You guys are literally mentally ill. You should get some help. This is so disgusting, ew!
What is a tree that does not exist?
A money tree.
"Ur Mater."
What do you call a bruised banana?
A school bus full of his kids.
Cousin: Hey, is that an octopus?
Me: Yes, what, it is just an octopus.
Cousin: Oh yeah, ahhhhhhhhhhhhhhhhhhhhhhhhhh! Octopus touch me!
Me: What, it is just one..... ummmmm dad cousin d[id].
Why don't heterosexual π¨ π¨ π¨ π¨ π¨ π¨ π¨ suck a π because π π π π π π π tastes like π?
Why do midgets have to wear a green bright jacket when crossing the road?

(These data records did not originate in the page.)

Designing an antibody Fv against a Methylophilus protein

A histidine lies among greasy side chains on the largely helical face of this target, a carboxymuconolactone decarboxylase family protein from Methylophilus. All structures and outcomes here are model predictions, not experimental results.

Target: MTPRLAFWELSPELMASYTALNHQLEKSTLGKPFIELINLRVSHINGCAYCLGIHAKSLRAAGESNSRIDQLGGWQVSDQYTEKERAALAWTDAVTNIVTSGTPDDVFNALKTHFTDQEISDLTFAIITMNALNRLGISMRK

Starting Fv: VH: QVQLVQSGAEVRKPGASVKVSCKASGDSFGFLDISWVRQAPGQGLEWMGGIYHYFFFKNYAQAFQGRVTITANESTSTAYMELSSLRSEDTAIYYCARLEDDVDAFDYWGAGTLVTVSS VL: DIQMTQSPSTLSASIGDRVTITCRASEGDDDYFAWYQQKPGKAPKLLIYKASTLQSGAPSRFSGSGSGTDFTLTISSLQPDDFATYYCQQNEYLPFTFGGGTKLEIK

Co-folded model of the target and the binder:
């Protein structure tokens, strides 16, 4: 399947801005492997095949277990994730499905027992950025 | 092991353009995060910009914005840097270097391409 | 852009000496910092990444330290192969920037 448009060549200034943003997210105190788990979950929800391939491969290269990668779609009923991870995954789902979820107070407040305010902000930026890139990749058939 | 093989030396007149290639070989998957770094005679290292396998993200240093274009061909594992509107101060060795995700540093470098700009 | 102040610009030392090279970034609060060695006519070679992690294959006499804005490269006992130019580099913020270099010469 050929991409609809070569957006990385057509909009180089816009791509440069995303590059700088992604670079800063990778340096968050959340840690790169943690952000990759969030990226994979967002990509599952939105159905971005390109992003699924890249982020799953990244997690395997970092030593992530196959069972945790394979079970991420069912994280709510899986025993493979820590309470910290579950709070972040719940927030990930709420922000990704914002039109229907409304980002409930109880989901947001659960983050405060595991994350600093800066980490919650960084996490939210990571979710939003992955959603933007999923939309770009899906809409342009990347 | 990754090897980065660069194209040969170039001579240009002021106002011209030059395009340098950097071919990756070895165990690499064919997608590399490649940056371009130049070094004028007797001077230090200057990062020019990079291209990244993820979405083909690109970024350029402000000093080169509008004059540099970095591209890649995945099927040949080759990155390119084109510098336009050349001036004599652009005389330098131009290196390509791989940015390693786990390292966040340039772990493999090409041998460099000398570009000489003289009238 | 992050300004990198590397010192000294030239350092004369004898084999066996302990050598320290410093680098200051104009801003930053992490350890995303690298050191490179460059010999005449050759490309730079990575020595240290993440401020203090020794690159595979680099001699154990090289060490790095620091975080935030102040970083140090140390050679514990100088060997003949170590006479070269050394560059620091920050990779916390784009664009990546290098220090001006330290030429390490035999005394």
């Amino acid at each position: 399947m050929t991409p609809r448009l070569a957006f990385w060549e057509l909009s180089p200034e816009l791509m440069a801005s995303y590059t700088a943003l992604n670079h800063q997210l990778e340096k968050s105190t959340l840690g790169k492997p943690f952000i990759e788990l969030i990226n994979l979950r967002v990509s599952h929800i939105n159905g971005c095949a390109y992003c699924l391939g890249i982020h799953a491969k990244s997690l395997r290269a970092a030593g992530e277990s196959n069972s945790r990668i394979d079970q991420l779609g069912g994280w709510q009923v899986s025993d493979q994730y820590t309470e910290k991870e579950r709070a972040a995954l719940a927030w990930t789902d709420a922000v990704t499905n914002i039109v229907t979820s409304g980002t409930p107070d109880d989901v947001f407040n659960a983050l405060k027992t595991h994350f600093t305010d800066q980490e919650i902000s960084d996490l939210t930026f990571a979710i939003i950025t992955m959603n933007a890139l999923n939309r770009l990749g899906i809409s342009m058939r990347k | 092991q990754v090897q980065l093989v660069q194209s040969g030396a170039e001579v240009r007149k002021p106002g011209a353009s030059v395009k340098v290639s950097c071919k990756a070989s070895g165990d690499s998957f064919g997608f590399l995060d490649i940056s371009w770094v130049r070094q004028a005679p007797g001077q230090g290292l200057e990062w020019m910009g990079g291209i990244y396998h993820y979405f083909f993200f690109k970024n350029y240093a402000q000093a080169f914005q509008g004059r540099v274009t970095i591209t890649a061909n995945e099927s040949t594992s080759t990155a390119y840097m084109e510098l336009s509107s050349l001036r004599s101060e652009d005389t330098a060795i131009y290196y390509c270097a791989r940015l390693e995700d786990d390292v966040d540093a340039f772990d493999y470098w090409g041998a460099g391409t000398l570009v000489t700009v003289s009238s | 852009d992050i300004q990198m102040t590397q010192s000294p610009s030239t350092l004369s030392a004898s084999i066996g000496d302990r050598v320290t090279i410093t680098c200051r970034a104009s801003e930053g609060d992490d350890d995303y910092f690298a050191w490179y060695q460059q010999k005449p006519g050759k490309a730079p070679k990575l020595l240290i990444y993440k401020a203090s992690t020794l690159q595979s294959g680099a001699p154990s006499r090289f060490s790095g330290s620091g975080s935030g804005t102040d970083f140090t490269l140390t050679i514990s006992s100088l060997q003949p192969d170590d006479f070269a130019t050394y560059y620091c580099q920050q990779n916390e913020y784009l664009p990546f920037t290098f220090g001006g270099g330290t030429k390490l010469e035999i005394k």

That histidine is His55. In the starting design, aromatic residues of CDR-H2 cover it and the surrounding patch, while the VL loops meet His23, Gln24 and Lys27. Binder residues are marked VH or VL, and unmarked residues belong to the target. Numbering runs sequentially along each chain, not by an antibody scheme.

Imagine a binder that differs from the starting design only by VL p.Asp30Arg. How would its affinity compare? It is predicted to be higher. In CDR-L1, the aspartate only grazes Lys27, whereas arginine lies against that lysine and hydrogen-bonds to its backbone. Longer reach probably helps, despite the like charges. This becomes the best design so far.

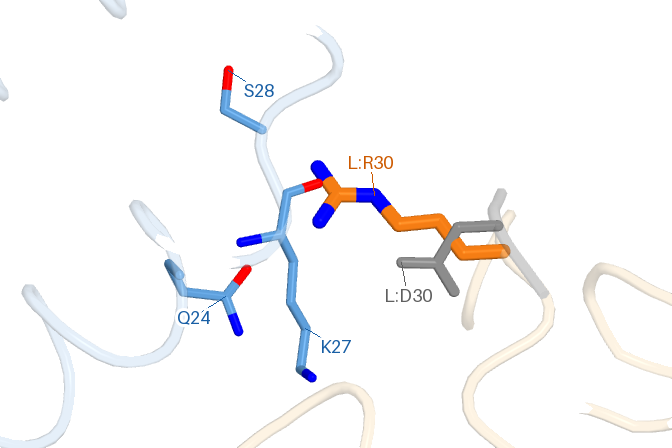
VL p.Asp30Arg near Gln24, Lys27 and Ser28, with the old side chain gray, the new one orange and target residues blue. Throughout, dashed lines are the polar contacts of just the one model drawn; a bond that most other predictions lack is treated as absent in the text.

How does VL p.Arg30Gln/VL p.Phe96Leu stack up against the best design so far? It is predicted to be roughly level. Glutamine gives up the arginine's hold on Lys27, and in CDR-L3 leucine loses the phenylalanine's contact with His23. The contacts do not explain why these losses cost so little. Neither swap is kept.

Because they will get turned into a pancake even more.
It's not funny, I know.
If you argued that God was a woman, 49.8% of the US population would try and raise Hell.
Just to ask the other guy.
Talk about a male supremacist religion.
Me starts a cult just for fun... Just for fun!
Ok, here's a story about the church.
There were two parents, then they had a baby. Then they go to the church and the baby was getting a cross on his forehead. Guess he was big headed. Sorry if this offends anyone or makes this joke bad since I keep writing this.
What are priests' favorite shoe?
White Vans.
My wife's always nagging me. "You don't let me have any friends, I abuse her, and I'm always coming back late." So I thought I would treat her. I popped up in the attic and introduced her to two women.
Why canβt orphans fly? Because theyβre still winging it.
Kidnapper: Hey kid, your mom told me to follow me.
Orphan: But I don't have a mom!
Why can't Jesus walk on water anymore?
For the same reason a ship won't stay afloat with holes in the bottom.
Me: I call my girl Cinderella.
Friend: Why?
Me: Because she loves balls.
Why don't orphans like pizza? Because they don't have parents, that's why.